1階の奥にある収納庫に、六歌仙の掛け軸は収められていたのだ。
小笠原文武と運転手を殺した犯人は、この中から小野小町と在原業平の掛け軸を盗んだ。
犯人の不可解な行動に、誰も首を傾げた。
その時であった。
「節子さん。ここにいらしたのね。」
松井節子の養母・松井鞠子が収納庫に入って来た。
87歳だが、足取りがしっかりして、ふくよかな頬、切れ長の目、緑の長い黒髪を束ね、気品を漂わせている。
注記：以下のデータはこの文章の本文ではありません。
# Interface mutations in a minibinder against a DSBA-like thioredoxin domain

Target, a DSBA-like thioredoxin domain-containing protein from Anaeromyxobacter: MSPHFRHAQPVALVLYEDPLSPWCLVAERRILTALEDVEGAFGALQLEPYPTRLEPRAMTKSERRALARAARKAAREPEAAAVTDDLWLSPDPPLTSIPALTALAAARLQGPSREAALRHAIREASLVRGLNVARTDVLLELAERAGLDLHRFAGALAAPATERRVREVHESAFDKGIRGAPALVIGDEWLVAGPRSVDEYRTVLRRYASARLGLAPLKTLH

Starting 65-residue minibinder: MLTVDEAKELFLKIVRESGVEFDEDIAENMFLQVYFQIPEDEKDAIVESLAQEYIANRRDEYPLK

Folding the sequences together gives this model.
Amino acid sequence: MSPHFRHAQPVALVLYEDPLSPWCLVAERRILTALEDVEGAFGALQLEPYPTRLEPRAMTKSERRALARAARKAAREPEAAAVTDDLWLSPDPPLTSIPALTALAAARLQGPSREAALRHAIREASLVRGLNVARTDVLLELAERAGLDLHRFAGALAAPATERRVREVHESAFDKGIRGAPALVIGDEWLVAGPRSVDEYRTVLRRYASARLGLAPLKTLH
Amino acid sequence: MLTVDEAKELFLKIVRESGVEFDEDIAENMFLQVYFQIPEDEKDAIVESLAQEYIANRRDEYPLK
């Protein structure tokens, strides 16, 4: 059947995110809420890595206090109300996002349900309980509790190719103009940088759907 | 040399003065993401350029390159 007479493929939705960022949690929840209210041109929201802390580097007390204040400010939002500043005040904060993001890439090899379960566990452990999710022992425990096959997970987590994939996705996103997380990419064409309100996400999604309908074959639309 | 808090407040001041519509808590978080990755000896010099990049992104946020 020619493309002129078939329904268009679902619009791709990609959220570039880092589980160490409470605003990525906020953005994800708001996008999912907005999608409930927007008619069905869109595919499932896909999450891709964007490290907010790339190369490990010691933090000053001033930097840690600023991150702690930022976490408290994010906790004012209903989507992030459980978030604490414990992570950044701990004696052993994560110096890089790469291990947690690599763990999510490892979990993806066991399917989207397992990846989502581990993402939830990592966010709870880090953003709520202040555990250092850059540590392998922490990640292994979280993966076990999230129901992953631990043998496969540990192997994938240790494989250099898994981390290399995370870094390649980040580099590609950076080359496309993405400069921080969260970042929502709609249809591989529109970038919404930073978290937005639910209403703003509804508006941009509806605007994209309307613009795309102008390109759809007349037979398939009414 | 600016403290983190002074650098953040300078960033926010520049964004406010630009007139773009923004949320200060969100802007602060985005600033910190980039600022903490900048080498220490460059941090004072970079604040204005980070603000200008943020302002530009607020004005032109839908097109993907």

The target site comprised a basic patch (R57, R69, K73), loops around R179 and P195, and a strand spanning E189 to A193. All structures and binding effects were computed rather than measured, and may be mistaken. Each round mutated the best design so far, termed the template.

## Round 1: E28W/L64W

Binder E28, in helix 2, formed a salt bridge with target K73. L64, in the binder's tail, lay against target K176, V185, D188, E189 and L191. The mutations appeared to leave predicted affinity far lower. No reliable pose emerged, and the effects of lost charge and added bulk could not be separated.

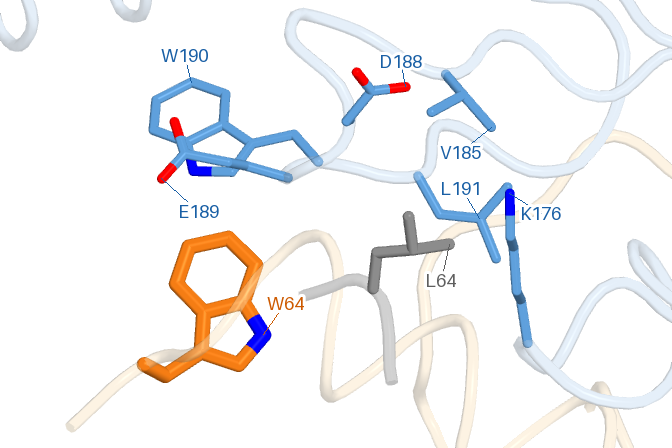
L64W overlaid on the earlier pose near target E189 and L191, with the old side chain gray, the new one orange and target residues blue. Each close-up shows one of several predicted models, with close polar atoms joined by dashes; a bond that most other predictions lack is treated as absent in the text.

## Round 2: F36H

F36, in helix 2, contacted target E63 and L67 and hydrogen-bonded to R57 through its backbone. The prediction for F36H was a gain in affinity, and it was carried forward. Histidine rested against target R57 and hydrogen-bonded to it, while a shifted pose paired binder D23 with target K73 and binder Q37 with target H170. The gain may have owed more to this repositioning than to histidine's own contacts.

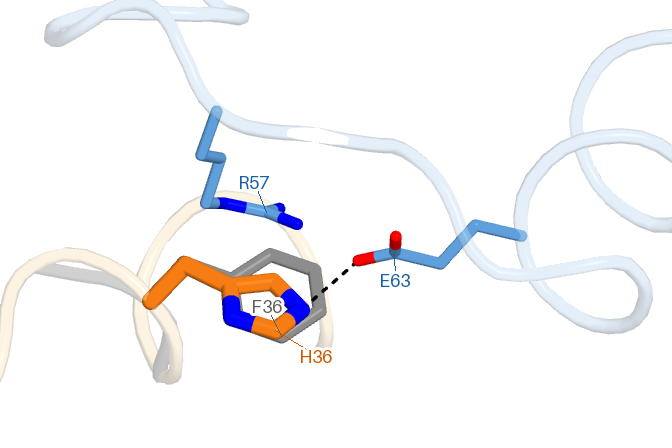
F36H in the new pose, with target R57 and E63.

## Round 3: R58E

二藍色のワンピースを着ていたが、掛け軸の小野小町にそっくりであった。
コリンと松井鞠子は、挨拶を交わした。
松井鞠子は、おっとりとした口調で話す。
それを聞いていると、コリンは貴族と話している気分になり、緊張してしまった。
彼女の自宅は、美術館の隣にあるので、事件後はセキュリティーはかなり厳重になった。
松井鞠子の後ろには、私服ガードマンが立っていた。
彼女も今回の事件で参っており、特に夫の孝彦は寝込んでしまっている。
松井鞠子は、コリンに謝罪した。
「お母様が大事にしていた掛け軸が、盗難に遭うなんて。今回のことを、何と言ってお詫びすればいいのかしら。」
「いえ、貴女は悪くありません。悪いのは犯人です。」
コリンは松井鞠子の手を取った。
とても柔らかかった。
少し話した後、松井鞠子は「節子を支えて下さい。宜しくお願い致します。」と深々と頭を下げて、自宅へ戻った。
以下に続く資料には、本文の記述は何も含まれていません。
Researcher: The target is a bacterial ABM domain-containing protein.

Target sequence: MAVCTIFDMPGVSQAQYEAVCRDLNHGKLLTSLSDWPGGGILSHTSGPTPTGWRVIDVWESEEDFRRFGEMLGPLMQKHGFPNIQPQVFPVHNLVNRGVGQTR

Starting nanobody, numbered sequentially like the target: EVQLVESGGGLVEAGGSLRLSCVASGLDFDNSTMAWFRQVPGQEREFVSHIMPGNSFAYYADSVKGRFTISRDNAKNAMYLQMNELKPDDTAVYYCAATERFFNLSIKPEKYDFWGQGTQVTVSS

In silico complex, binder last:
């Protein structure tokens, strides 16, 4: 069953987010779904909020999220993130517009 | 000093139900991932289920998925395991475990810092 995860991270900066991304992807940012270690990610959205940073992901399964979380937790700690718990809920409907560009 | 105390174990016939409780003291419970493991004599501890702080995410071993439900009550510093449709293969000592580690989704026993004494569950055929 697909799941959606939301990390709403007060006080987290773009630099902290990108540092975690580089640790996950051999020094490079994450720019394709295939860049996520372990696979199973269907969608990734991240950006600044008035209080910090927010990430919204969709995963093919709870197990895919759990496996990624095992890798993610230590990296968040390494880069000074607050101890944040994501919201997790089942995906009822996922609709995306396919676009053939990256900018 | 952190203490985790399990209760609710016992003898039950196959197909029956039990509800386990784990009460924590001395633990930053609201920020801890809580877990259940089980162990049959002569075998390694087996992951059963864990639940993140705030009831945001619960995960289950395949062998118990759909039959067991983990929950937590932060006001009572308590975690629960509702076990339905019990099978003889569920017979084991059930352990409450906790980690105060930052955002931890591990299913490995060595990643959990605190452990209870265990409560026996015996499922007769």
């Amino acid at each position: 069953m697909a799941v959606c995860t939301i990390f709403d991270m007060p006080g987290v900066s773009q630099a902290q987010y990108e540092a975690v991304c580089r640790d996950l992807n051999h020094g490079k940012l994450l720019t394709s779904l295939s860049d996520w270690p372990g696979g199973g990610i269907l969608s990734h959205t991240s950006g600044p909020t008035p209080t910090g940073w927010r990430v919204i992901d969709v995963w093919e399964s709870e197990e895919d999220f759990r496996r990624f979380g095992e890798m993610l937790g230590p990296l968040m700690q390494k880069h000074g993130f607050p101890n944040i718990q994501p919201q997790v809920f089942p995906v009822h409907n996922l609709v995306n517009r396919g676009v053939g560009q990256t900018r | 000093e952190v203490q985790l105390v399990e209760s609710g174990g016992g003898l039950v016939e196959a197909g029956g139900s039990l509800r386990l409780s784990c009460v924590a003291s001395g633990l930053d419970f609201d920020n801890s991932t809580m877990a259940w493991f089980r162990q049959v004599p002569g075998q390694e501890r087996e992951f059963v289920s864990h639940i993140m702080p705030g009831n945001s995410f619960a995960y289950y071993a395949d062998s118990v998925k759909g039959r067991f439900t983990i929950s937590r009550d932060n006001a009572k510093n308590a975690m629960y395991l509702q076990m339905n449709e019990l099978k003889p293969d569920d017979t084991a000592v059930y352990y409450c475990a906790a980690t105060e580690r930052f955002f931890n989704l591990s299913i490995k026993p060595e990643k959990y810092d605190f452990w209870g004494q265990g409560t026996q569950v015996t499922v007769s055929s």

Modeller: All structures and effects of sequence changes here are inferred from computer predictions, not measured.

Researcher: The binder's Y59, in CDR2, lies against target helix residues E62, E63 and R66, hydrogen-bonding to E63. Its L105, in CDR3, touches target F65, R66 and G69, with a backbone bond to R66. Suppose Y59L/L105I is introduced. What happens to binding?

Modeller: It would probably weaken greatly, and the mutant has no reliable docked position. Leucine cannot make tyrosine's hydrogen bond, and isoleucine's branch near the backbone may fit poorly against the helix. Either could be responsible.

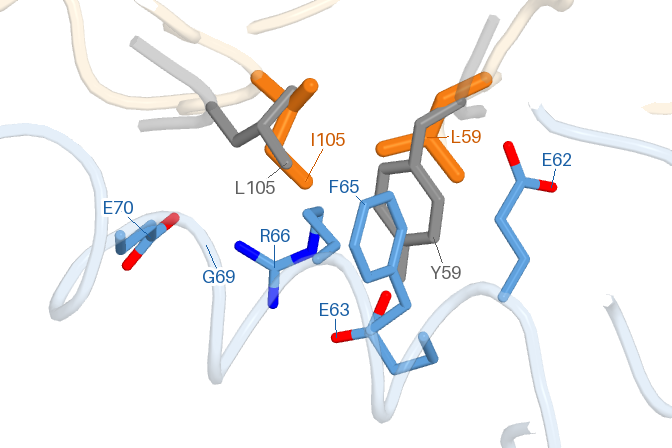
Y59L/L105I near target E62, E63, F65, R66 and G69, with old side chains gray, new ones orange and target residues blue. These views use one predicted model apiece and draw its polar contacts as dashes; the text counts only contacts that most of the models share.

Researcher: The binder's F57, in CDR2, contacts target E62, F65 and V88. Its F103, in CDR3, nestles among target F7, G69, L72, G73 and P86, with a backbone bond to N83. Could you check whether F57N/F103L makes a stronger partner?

「やあねえ、お母様。私は大丈夫なのに。コリン、気にしなくていいわよ。」
松井節子は不満そうに言った。
コリンは、松井鞠子の言葉を重く感じていた。
松井鞠子は、娘に災難が来ることを察しているのでは。
収納庫で暫く話をした後、2人は美術館を出た。
今、松井節子は邸宅を離れ、甥の高藤輝が所有する近くの高層マンションに、一時住まいを移している。
部屋が5LDKあるので、コリンを泊めてくれると言う。
持ち主の高藤輝の許可も貰っていると聞いたので、初来日のコリンにとって大いに助かった。
マンションへ行くついでに、この界隈を案内すると言って、松井節子はコリンを連れて繁華街を歩いた。
高級住宅街から歩いて直ぐの所に、人が溢れて、華やかなネオンがある風景に、コリンはとても興味を持った。
彼女が住む高層マンションは、駅の反対側にあった。
駅へ向かうと、人だかりが出来ていた。
駅前の広場に1台の選挙カーが止まり、お立ち台で何人かの政治家が演説をしていた。
彼らは、先の選挙で野党に転落した保守系の政党に属していた。
「あら、有名な議員さん達がいるわ。」
人ごみを掻き分けならがら、松井節子はコリンに彼らの説明をした。
コリンは、疲れ切った風貌の年配議員達には余り興味がなかったが、1人だけ活力のある若手議員に関心を持った。
若手議員の演説は、力強いが、簡素な言葉遣いで、人々を惹き付けていた。
難しい日本語は分からないコリンだったが、周囲の熱気を感じ取っていた。
「今、マイクを持っている、あの若い人は?」
「若いって言っても、50近いのよ。彼は嶋村涼一という政治家。党の副幹事長をしている実力者よ。ハンサムだから、結構メディアに出ているわ。」
一瞬だけ、コリンと嶋村涼一議員の目が合った。
目力がある人だと、コリンは思った。